The action implementation lives in lib/action.js that imports and creates a new instance of google-actions-server, binds intents to functions and issues questions with agent.ask or sends final responses with assistant.tell.

import { ActionServer } from '@manekinekko/google-actions-server';

class ArtsyAction {
  constructor() {
    this.agent = new ActionServer();

    this.agent.setGreetings([
      `What is the name of the artist you would like to hear about?`
    ]);
  }

  welcomeIntent(assistant) {
    return this.agent.randomGreeting();
  }

  textIntent(assistant) {
    var query = assistant.getRawInput();

    // TODO: respond to a query

    assistant.tell('You said ' + query + '.');
  }

  listen() {
    // the welcome intent is invoked when the user says "talk to Artsy"
    this.agent.welcome(this.welcomeIntent.bind(this));
    // the text action is invoked for any spoken text
    this.agent.intent(ActionServer.intent.action.TEXT, this.textIntent.bind(this));
    return this.agent.listen();
  }
}

module.exports = (new ArtsyAction()).listen();

With tests.

let request = require('supertest')

describe('Artsy', () => {
  let action;

  beforeEach(() => {
    action = require('../action');
  });

  afterEach(() => {
    action.close();
  });

  it('asks the name of the artist when launched', () => {
    return request(action)
      .post('/')
      .send({
        inputs: [{
          intent: 'assistant.intent.action.MAIN',
          raw_inputs: [{
            input_type: 2,
            query: "OK Google, talk to Artsy."
          }]
        }]
      })
      .expect(200).then((response) => {
        var ssml = response.body.expected_inputs[0].input_prompt.initial_prompts[0].ssml;
        expect(ssml).to.eql(`What is the name of the artist you would like to hear about?`);
      });
  });

  it('repeats a query', () => {
    return request(action)
      .post('/')
      .send({
        inputs: [{
          intent: 'assistant.intent.action.TEXT',
          raw_inputs: [{
            input_type: 2,
            query: "hello world"
          }],
          arguments: []
        }]
      })
      .expect(200).then((response) => {
        expect(response.body.expect_user_response).to.equal(false);
        var ssml = response.body.final_response.speech_response.text_to_speech;
        expect(ssml).to.equal('You said hello world.');
      });
  });
});

Find the complete source code of the Artsy action on Github.

Local Simulator

GAS does a good job at enabling running of a local development version.

  • Run ngrok to proxy requests to the outside world.
  • Run npm run server to start the local instance.
  • Deploy a preview version of the app with npm run action:autopreview.
  • Run npm run action:simulate for a local simulator, use the web version or even a Google Home device registered under your development account.

Certification

Fulfillment Endpoint

The certification process requires that you deploy the node.js application into a production environment, first.

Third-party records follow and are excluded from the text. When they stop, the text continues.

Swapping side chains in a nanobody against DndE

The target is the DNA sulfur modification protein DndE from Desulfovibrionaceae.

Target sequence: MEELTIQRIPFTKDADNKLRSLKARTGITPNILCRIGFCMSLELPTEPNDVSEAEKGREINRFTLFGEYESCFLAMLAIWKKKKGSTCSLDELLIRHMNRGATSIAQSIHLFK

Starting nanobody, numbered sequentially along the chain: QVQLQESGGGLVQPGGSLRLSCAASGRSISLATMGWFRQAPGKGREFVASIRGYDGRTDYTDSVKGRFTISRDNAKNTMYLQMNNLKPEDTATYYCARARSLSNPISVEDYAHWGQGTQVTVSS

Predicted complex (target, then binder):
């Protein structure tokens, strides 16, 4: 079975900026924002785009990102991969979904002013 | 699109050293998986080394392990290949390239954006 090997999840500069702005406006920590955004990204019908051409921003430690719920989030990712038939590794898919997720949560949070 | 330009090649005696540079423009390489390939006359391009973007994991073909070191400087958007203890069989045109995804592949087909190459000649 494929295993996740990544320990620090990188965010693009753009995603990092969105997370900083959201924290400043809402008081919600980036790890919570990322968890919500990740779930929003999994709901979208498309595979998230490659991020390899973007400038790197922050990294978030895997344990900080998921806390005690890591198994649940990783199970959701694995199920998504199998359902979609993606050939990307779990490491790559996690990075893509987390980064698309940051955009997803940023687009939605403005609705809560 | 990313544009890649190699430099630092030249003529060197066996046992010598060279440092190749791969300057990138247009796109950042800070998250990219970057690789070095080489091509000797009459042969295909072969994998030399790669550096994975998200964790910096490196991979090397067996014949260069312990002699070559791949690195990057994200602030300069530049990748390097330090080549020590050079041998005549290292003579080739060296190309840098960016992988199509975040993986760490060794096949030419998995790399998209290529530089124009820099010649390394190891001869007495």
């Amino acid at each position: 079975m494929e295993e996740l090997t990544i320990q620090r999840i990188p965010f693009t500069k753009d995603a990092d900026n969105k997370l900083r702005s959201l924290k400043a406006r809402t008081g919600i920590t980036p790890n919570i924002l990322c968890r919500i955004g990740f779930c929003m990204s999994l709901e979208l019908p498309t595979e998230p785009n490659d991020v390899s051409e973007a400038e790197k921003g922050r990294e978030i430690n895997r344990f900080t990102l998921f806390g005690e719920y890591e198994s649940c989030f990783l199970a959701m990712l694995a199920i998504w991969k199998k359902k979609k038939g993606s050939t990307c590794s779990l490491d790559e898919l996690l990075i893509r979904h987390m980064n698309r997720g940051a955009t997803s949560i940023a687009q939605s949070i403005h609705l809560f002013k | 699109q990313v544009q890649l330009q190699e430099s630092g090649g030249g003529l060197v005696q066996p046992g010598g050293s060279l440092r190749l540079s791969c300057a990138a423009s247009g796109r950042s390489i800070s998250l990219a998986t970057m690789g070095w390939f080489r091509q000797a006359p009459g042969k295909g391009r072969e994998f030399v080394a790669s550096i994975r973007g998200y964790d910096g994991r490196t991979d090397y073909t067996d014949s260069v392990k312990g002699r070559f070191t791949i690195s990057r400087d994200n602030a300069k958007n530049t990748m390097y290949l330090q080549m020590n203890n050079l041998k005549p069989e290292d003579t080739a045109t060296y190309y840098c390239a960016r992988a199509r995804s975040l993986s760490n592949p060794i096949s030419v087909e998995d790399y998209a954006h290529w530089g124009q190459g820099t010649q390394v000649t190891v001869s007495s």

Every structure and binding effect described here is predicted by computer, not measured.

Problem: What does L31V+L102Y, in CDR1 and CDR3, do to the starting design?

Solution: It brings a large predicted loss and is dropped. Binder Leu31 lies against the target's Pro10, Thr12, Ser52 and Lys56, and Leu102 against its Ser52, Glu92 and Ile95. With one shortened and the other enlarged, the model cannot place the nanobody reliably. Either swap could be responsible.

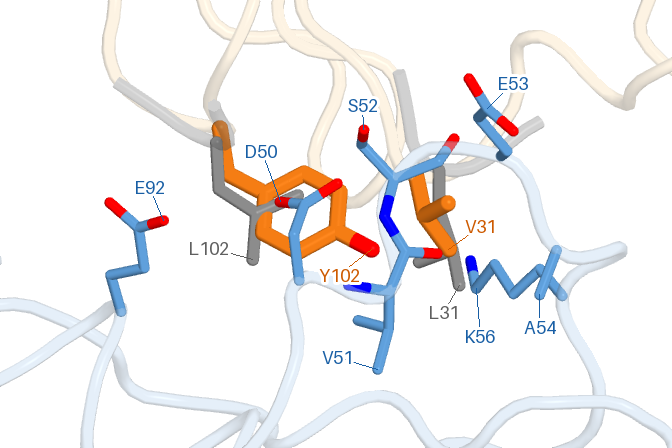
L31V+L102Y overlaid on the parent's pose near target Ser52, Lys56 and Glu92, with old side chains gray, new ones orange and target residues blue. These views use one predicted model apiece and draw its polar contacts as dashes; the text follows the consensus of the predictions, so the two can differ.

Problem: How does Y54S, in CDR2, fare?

We deployed ours into Google Cloud, which involved creating a vm.yaml, creating a new deployment with gcloud deployment-manager deployments create production --config vm.yaml, transpiling JavaScript with npm run build and deploying the app with gcloud app deploy. You can just push the app to Heroku or AWS Lambda as well.

Google Actions API Project

Create a Google Actions API project from the API Dashboard and configure the project in “Directory Listing”. It’s important to get the sample invocations right, eg. “Ok Google, ask my first action to …“.

Deploy Action

Deploying the action makes it usable by others by submitting it for approval with Google. Once submitted you have to wait for your action to be rejected or approved, there’s no way to un-submit an action without contacting support.

Change the httpExecution URL(s) in action.json to the deployed fulfillment URL, eg. https://my-first-action.appspot-preview.com, ensure the correct action ID is used in package.json, and run npm run action:deploy, which will register and deploy your action.

The application will appear under “Deployment History” in the API dashboard.

Help

I found that the best place to ask questions was stack overflow#actions-on-google and their unusually responsive support team.

Code

Find the complete source code on Github.